Cryoablation has been used for decades to treat cancers of the kidneys and liver—but only in the past few years have doctors been able to use the procedure to treat breast cancer patients. And while clinical trials have shown that cryoablation works for tumors smaller than 1.5 centimeters, a recent clinical trial at Memorial Sloan Kettering Cancer Center in New York has shown that it can work for larger tumors, too.
In this study, doctors performed cryoablation on patients whose tumors were, on average, 2.5 centimeters. The cryoablation procedure lasted for about 30 minutes, and patients were able to go home on the same day following treatment. Doctors then followed up with the patients after 16 months. In the follow-up, doctors found the recurrence rate for tumors after using cryoablation was only 10 percent.

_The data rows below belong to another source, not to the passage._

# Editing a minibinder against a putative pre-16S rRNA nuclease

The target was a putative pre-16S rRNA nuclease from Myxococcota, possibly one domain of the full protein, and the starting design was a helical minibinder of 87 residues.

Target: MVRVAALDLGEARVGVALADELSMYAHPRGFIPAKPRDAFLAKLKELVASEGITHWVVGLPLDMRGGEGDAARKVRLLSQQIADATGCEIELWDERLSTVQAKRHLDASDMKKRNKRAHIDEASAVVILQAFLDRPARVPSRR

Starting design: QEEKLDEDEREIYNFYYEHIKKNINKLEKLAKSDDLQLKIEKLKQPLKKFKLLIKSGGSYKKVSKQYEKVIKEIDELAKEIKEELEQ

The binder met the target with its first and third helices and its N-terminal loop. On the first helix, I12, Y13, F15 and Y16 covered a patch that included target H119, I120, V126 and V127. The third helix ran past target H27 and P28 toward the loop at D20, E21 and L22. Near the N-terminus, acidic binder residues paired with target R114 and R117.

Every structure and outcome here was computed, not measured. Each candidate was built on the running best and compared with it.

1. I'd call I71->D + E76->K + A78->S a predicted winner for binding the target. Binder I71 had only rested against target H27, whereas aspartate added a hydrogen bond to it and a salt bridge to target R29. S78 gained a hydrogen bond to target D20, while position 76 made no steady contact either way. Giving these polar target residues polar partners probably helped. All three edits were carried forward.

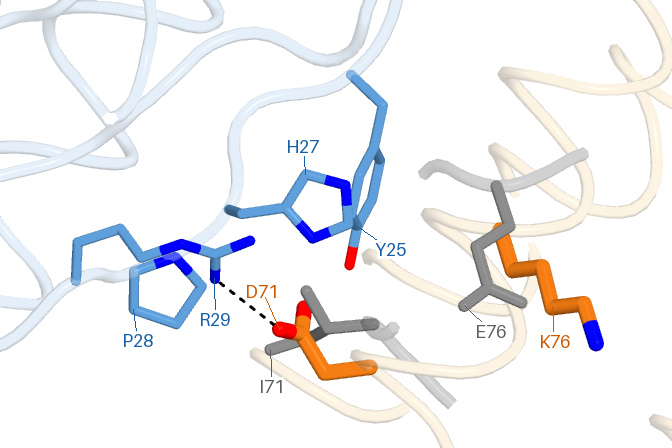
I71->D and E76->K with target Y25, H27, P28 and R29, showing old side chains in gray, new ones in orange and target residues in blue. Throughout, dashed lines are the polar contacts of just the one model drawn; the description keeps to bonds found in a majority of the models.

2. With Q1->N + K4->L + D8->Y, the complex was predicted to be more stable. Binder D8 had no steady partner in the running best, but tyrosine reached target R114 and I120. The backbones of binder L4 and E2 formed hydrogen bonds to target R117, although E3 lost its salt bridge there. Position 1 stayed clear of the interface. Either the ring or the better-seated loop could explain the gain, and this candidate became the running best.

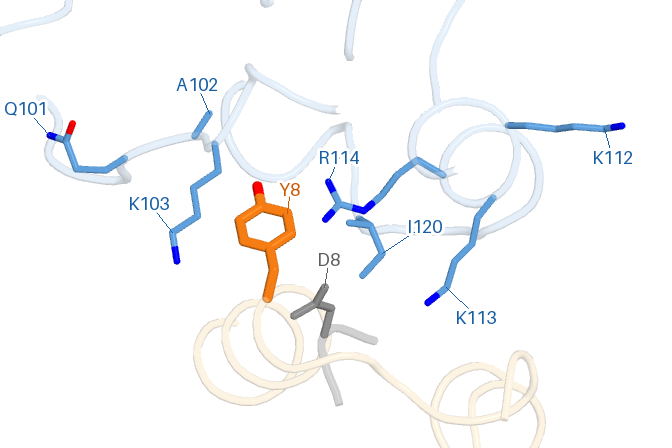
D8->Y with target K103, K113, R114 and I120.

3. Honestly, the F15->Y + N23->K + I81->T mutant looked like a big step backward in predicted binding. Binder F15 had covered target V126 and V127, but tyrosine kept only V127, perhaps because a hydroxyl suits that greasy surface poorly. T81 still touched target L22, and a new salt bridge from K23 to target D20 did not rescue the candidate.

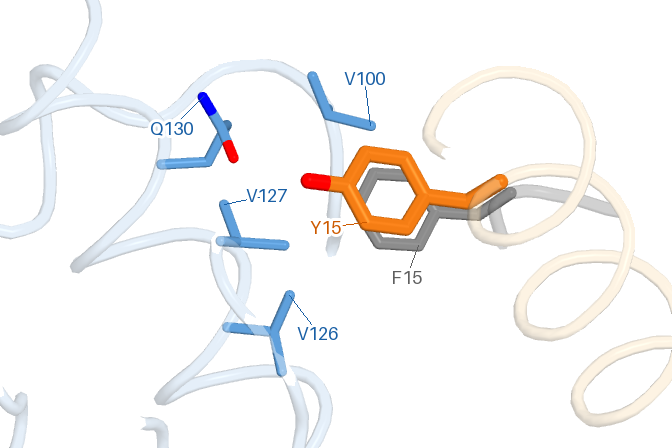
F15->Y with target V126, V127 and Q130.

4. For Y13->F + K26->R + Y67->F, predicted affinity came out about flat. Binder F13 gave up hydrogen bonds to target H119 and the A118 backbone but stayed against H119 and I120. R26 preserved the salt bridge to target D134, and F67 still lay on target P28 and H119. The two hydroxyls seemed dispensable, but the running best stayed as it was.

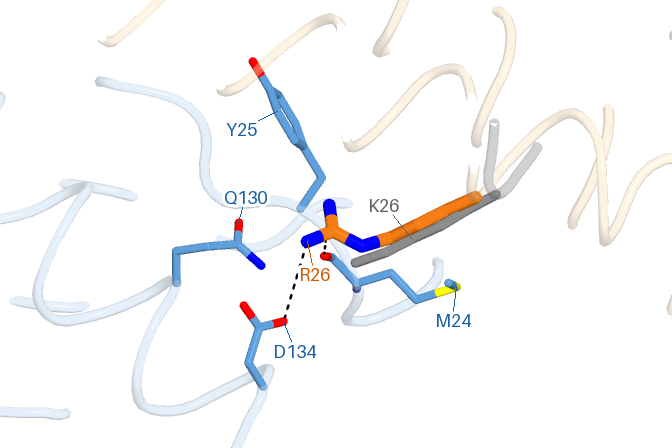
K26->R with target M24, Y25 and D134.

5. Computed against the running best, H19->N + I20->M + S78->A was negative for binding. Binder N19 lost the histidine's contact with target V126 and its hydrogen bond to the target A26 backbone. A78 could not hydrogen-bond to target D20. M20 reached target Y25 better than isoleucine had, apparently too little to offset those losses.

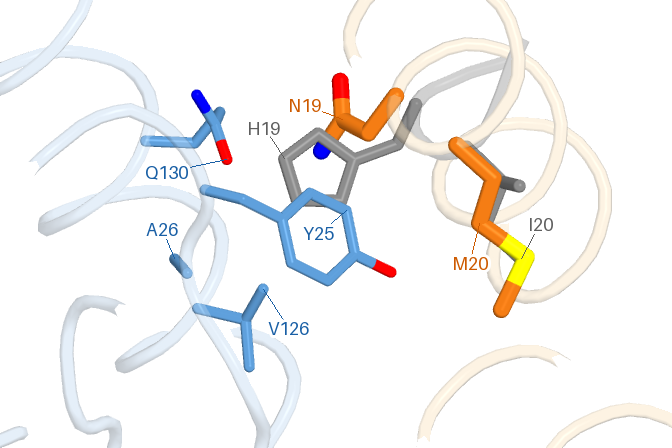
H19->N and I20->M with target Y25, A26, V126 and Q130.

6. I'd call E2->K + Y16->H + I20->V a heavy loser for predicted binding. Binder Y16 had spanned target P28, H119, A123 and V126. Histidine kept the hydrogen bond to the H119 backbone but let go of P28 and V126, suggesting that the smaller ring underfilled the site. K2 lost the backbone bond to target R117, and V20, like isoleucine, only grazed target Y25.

For patients who don’t qualify for surgery, radiation and hormonal therapy is typically used to treat tumors. However, said Yolanda Brice, M.D., an interventional radiologist at Memorial Sloan Kettering Cancer Center, “when treated with only radiation and hormonal therapy, the tumors will eventually return.” Cryotherapy, Brice said, could be a more effective way to treat cancer for patients who can’t have surgery.

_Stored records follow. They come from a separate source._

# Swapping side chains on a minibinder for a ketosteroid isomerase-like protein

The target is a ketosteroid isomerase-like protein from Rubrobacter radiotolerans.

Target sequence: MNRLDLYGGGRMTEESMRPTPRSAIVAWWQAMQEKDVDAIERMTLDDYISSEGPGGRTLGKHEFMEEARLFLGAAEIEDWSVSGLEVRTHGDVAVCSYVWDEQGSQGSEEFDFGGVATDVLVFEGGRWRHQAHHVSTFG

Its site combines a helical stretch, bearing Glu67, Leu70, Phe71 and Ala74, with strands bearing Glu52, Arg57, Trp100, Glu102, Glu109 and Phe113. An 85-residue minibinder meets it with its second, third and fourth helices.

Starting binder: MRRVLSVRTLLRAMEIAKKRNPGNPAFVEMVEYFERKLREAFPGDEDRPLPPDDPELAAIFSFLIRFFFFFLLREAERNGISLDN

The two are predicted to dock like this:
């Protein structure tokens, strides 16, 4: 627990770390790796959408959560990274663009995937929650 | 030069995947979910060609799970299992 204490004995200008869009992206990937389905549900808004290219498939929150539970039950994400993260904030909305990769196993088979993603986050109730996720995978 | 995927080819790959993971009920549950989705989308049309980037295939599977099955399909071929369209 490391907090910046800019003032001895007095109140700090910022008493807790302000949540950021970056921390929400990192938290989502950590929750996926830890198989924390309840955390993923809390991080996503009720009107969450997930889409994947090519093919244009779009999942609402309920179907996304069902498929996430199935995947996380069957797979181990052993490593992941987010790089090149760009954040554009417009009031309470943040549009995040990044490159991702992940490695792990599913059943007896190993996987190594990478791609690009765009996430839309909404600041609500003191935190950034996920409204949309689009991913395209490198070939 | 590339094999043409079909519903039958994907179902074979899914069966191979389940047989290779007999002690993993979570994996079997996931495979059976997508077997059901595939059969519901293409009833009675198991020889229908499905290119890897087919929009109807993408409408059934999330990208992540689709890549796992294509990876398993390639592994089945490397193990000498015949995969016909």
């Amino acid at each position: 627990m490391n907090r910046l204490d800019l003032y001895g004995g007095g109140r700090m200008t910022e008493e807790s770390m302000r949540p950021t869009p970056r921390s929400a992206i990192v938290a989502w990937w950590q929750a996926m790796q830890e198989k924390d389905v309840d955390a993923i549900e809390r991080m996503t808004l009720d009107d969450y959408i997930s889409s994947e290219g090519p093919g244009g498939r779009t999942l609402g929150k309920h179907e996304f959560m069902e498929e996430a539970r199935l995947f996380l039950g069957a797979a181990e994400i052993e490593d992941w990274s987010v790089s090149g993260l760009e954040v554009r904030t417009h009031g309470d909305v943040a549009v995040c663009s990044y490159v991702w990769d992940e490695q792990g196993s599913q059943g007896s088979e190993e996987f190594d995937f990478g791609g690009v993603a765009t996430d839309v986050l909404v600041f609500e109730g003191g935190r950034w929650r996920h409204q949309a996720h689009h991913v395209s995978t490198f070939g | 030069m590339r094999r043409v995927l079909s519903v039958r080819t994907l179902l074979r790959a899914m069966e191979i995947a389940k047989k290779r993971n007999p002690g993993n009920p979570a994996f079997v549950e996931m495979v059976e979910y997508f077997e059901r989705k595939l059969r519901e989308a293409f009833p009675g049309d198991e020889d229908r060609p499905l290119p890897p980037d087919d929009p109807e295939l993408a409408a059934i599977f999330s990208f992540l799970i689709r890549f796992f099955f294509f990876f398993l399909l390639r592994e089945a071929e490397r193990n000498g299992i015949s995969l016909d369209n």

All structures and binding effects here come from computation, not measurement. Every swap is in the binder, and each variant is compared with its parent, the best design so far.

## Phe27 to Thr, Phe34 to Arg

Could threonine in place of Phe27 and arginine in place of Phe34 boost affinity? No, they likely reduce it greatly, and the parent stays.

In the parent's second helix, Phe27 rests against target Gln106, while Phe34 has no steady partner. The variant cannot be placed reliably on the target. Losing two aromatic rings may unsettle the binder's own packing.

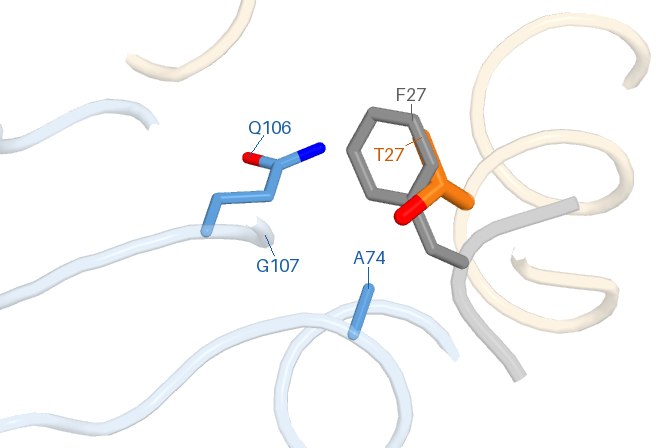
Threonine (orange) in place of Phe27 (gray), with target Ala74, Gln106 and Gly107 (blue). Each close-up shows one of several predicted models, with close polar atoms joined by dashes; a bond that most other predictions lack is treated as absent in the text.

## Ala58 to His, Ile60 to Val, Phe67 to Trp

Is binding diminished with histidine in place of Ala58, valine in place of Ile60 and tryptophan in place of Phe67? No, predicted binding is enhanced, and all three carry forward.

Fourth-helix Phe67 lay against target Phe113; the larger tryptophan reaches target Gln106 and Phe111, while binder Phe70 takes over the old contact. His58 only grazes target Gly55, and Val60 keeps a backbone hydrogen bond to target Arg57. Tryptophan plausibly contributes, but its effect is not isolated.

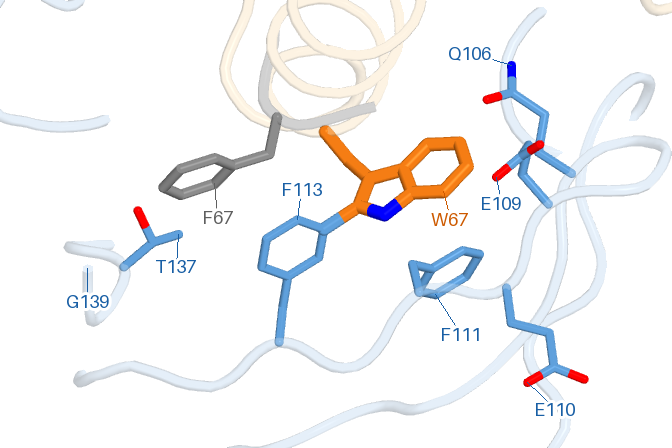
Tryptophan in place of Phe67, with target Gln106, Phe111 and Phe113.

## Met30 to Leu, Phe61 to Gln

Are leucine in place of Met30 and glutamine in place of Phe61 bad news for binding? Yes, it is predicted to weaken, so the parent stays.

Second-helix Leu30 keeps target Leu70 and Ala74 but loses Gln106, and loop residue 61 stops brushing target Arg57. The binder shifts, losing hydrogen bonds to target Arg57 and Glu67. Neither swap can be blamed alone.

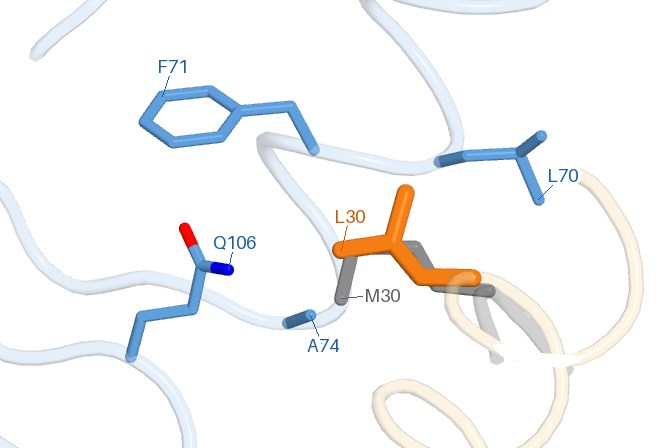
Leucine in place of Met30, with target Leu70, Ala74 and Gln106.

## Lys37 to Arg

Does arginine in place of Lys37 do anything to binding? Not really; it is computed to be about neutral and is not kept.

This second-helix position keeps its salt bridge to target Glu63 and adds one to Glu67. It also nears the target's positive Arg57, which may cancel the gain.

“The fact that we only saw a 10 percent recurrence rate in our study is incredibly promising,” she said.
Few things are more painful than a urinary tract infection (UTI). Common in men and women, these infections account for more than 8 million trips to the doctor each year and can cause an array of uncomfortable symptoms, from a burning feeling during urination to fever, vomiting, and chills. For an unlucky few, UTIs can be chronic—meaning that, despite treatment, they just keep coming back.
But new research, presented at the European Association of Urology (EAU) Congress in Paris this week, brings some hope to people who suffer from UTIs.

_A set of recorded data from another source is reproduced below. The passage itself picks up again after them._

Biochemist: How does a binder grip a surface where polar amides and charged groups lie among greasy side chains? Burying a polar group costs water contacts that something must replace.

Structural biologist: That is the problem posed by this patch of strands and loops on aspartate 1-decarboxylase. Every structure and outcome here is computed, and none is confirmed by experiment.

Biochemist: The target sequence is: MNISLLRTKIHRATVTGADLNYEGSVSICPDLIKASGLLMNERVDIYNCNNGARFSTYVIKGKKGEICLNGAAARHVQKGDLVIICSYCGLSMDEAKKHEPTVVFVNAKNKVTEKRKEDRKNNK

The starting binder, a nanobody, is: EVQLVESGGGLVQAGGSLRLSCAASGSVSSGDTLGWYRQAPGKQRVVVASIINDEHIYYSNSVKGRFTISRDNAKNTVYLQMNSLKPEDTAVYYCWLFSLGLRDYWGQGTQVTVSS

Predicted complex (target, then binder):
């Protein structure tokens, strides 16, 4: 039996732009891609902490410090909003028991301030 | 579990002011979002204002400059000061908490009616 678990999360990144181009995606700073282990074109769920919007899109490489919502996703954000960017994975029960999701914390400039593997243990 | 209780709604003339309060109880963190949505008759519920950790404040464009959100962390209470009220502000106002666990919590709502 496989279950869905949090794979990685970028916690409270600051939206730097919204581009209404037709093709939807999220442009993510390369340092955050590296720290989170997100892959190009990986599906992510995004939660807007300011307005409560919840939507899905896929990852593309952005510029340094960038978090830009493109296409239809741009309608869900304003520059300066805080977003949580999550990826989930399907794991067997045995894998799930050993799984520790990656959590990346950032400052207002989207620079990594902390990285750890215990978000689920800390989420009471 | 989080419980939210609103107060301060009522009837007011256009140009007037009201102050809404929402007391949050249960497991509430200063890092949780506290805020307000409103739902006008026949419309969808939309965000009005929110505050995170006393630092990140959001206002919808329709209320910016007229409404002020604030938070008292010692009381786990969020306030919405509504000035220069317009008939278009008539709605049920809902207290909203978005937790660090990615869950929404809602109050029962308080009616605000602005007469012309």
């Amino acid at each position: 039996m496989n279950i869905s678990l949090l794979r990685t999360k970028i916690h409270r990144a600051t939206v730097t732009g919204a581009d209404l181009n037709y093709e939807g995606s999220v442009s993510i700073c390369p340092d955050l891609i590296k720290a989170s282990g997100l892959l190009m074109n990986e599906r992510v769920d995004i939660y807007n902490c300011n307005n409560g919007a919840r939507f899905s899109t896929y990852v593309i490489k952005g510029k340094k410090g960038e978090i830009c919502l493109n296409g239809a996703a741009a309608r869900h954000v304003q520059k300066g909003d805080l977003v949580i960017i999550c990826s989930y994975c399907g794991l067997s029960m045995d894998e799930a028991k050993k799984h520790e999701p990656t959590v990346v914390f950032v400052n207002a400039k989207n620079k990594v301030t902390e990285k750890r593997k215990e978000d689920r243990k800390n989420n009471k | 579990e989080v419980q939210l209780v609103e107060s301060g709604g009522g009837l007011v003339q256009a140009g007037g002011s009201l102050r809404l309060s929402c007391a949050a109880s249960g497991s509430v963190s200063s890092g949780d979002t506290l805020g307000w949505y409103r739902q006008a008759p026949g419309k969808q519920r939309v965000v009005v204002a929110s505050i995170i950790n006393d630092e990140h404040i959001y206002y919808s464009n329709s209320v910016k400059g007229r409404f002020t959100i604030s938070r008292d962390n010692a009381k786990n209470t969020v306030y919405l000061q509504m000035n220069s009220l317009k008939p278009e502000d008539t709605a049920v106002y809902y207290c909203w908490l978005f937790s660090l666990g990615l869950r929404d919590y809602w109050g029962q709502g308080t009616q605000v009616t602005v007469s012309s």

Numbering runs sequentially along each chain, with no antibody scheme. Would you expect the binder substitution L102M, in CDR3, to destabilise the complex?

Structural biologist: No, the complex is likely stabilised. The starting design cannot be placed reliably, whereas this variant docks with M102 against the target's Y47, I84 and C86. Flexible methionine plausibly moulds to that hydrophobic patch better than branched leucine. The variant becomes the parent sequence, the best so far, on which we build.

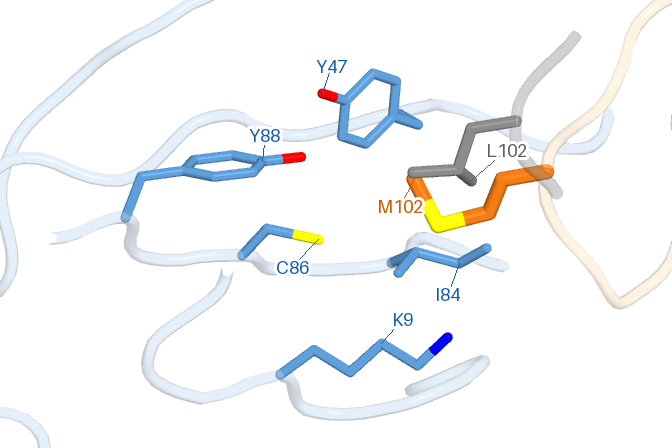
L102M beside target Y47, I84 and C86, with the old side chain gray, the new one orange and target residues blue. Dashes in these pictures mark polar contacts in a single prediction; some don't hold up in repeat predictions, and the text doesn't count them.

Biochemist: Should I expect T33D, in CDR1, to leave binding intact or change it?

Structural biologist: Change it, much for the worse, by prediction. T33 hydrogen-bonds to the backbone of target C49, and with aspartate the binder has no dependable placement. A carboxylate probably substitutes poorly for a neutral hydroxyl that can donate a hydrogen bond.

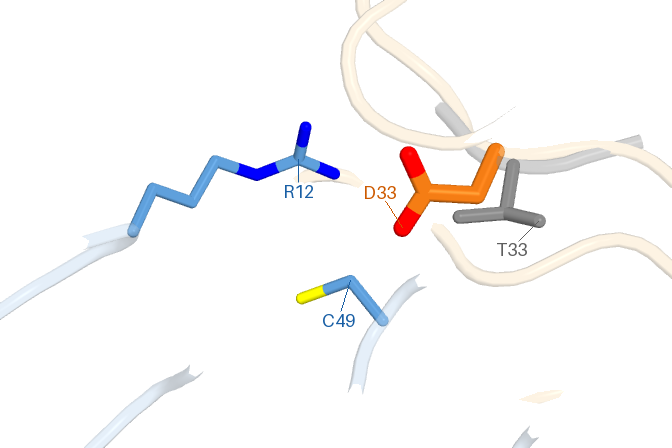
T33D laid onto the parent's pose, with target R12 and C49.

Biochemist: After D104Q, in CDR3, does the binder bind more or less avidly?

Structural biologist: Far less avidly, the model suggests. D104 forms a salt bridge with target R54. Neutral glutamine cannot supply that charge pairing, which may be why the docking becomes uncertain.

Clinicians from the Royal Berkshire Hospital presented the results of a long-term, nine-year clinical trial where 89 men and women who suffered from recurrent UTIs were given an oral vaccine called MV140, designed to prevent the infections. Every day for three months, the participants were given two sprays of the vaccine (flavored to taste like pineapple) and then followed over the course of nine years. Clinicians analyzed medical records and asked the study participants about symptoms to check whether any experienced UTIs or had any adverse reactions from taking the vaccine.
The results showed that across nine years, 48 of the participants (about 54%) remained completely infection-free. On average, the study participants remained infection free for 54.7 months—four and a half years.
“While we need to be pragmatic, this vaccine is a potential breakthrough in preventing UTIs and could offer a safe and effective alternative to conventional treatments,” said Gernot Bonita, Professor of Urology at the Alta Bro Medical Centre for Urology in Switzerland, who is also the EAU Chairman of Guidelines on Urological Infections.
The news comes as a relief not only for people who suffer chronic UTIs, but also to doctors who have seen an uptick in antibiotic-resistant UTIs in the past several years. Because UTIs usually require antibiotics, patients run the risk of developing a resistance to the antibiotics, making infections more difficult to treat. A preventative vaccine could mean less infections, less antibiotics, and less drug resistance overall.
“Many of our participants told us that having the vaccine restored their quality of life,” said Dr. Bob Yang, Consultant Urologist at the Royal Berkshire NHS Foundation Trust, who helped lead the research. “While we’re yet to look at the effect of this vaccine in different patient groups, this follow-up data suggests it could be a game-changer for UTI prevention if it’s offered widely, reducing the need for antibiotic treatments.”